You might hear references to an Economic Moat when reading value investing analysis for specific companies. What does a moat have to do with the fundamentals of a company? Before we answer that question let’s be clear on what a traditional moat from medieval times is. The dictionary definition is:
A deep, wide ditch surrounding a castle, fort, or town, typically filled with water and intended as a defense against attack.
The moat was a critical tool to prevent rival groups from invading and taking over their castle and treasure. The bigger, deeper, and wider the moat the harder the castle was to conquer. In value investing the concept of a moat is meant to reflect how well a company can fend off its competitors, and protect its profits. The bigger the competitive advantage the wider the economic moat that the company is considered to have.
If there are significant barriers to entry to the market the company is said to have a wide economic moat. An example of a company with a wide economic moat is the Potash Corp (POT). Potash Corp produces a plant nutrient used to increase the yields from fields used to grow crops. The nutrient is thought to be a key ingredient for farmers that they must use at some time or another. The reason for Potash having wide economic moat is not due to the demand for the nutrient, it is because of how difficult it is to mine for it.
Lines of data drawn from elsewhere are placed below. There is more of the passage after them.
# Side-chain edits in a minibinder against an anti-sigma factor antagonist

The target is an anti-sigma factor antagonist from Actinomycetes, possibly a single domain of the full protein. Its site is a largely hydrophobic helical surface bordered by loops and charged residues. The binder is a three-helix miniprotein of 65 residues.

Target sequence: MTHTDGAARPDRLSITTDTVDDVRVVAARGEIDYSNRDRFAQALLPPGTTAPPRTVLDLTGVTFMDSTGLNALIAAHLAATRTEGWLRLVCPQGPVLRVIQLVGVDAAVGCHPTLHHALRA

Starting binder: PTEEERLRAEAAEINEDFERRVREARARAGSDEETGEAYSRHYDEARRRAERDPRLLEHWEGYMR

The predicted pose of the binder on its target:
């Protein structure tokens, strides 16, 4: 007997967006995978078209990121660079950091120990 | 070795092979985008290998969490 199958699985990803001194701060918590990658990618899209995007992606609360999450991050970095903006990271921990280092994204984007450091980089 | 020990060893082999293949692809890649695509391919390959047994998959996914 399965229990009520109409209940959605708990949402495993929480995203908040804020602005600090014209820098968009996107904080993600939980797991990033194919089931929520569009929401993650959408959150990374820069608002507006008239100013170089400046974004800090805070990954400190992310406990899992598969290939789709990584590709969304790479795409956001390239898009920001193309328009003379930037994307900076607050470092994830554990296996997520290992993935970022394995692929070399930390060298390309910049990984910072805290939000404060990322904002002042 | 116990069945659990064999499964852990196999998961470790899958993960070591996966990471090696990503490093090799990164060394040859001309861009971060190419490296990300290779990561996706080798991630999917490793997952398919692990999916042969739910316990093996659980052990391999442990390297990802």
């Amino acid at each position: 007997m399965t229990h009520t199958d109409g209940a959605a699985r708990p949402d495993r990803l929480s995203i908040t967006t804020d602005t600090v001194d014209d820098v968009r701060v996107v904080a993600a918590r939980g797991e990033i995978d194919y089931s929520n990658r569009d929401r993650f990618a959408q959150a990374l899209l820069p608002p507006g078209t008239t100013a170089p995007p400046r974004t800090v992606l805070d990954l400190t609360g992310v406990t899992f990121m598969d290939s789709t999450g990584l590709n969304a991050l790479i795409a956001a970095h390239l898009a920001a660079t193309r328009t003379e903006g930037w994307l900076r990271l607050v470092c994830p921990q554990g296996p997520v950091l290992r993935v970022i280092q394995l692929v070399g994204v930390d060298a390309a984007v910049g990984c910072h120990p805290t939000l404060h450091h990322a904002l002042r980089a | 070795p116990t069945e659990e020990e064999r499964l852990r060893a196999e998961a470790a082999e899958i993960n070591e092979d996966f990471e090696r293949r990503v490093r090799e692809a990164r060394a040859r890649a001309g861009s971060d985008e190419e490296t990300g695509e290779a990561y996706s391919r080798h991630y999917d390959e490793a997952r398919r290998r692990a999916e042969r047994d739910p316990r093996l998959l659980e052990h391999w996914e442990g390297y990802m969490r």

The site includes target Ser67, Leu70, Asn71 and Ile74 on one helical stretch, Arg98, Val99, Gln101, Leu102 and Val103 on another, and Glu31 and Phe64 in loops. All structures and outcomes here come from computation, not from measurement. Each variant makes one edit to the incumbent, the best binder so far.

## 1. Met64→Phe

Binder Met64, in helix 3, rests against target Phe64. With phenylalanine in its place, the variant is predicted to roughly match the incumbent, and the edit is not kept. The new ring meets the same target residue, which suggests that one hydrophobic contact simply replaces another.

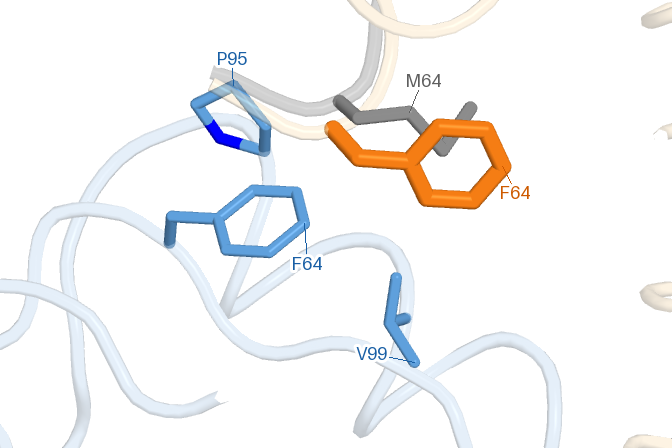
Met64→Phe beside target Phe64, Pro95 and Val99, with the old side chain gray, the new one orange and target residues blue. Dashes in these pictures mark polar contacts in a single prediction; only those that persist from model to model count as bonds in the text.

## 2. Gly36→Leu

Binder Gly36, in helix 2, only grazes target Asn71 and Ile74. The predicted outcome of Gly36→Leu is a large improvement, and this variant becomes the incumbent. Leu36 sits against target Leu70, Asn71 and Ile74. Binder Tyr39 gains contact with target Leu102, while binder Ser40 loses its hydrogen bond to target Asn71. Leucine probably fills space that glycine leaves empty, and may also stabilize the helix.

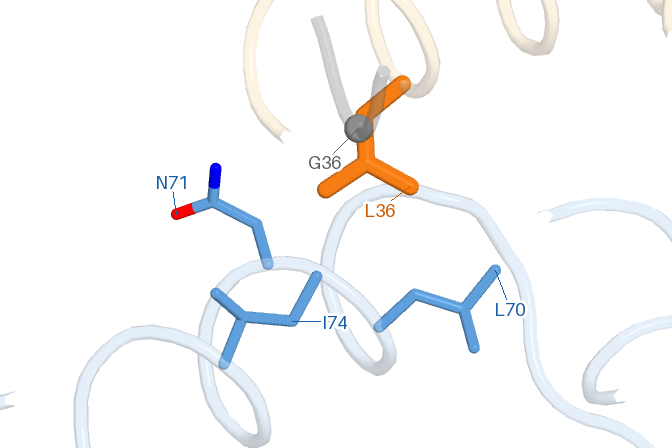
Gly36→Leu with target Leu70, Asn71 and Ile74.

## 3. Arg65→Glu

Potash, the nutrient, is only found in abundance in a couple of places in the world. In addition to that, the investment required to open up a new mine is about $2 billion. If the mine does not produce enough Potash it will be unprofitable, so there is the initial investment risk to start a mine and then there is the risk that it won’t produce enough of the nutrient to be profitable. Such high costs and risk are a significant barrier to entry that would deter other companies from jumping into the Potash market and compete for those profits. For those reasons POT is considered to have a wide economic moat.
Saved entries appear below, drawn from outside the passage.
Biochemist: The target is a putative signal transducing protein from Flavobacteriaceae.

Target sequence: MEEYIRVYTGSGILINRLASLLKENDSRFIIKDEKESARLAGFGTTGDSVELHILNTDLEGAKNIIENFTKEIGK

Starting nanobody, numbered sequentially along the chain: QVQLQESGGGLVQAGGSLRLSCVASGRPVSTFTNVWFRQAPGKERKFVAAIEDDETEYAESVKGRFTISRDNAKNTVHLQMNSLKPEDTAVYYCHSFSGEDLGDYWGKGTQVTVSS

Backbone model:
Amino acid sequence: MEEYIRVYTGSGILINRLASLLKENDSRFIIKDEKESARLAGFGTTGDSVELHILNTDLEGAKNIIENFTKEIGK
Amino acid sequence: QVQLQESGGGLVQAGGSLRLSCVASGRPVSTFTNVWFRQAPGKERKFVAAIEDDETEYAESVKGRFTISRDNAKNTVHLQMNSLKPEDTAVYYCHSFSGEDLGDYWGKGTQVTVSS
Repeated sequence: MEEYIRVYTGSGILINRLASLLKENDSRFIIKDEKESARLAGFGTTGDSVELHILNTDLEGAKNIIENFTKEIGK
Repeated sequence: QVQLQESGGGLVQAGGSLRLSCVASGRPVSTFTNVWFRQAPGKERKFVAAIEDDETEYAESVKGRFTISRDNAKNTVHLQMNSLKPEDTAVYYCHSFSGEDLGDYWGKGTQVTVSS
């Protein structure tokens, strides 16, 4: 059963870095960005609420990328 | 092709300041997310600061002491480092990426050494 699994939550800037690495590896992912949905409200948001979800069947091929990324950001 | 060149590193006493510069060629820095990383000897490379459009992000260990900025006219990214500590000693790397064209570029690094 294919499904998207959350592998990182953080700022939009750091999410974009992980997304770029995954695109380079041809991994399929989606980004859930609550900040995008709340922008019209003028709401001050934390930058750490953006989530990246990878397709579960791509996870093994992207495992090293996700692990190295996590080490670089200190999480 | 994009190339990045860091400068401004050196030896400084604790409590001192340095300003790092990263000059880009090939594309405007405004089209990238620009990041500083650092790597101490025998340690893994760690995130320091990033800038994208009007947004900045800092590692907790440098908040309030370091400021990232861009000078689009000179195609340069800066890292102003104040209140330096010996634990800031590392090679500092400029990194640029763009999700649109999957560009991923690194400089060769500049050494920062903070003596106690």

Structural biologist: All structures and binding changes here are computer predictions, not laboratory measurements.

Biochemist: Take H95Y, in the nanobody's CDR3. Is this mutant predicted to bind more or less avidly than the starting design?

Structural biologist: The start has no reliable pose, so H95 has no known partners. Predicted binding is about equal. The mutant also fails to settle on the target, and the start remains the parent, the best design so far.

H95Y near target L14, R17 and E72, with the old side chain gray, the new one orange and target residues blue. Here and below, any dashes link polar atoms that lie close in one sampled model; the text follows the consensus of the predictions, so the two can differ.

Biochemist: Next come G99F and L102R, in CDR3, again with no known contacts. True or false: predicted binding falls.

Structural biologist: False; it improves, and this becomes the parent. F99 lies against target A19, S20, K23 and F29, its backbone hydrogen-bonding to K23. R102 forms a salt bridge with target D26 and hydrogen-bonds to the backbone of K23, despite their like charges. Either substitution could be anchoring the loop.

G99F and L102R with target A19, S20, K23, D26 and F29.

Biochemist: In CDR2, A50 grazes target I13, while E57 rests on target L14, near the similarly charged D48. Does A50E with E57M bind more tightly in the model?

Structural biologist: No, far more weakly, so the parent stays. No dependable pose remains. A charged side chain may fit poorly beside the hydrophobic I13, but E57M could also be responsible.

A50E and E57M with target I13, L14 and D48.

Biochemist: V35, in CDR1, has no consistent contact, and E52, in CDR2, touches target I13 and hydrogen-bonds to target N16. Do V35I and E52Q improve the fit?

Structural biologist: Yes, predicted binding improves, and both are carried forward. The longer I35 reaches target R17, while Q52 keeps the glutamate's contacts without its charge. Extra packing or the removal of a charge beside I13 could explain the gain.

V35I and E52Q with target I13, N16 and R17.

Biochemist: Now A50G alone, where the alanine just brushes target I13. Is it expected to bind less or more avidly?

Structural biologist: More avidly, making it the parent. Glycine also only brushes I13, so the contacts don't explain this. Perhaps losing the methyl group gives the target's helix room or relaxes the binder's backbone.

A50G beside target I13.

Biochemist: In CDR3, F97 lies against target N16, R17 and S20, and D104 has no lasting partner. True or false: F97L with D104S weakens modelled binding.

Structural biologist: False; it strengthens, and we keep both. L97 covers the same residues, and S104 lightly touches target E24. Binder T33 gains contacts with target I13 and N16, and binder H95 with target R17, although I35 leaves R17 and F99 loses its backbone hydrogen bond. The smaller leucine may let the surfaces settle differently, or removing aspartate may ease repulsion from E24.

If other companies can easily enter the same market with few costs or barriers to entry the company is said to have a narrow economic moat. Most software companies, for instance, have narrow economic moats. Practically anyone can hire a developer to create a software application at a low cost. There are virtually no barriers to enter the software industry. In fact, it is common for successful software to be copied or pirated, which easily erodes the profits from the original company.
Barriers to entry can be things like costs to enter a market, the strength of the dominant firm’s brand, government or industry regulations, patents, and client loyalty or costs of switching to the new firm’s products.
How to Use It
Determining whether a company has a wide or narrow economic moat is another way of saying that you are performing a competitive analysis for the company. You will need to assess the company’s core business, how it makes its profits, whether it would be easy for a competitor to replicate its business and take market share, and whether there is risk that it’s competitive advantage will erode over time.
When researching a company, you must also look at how its competitors in the same industry are performing. That analysis is key to determine how wide the economic moat is and whether your investment will be safe. Determining the economic moat is key to gaining confidence in how long the company can maintain its current level of profitability.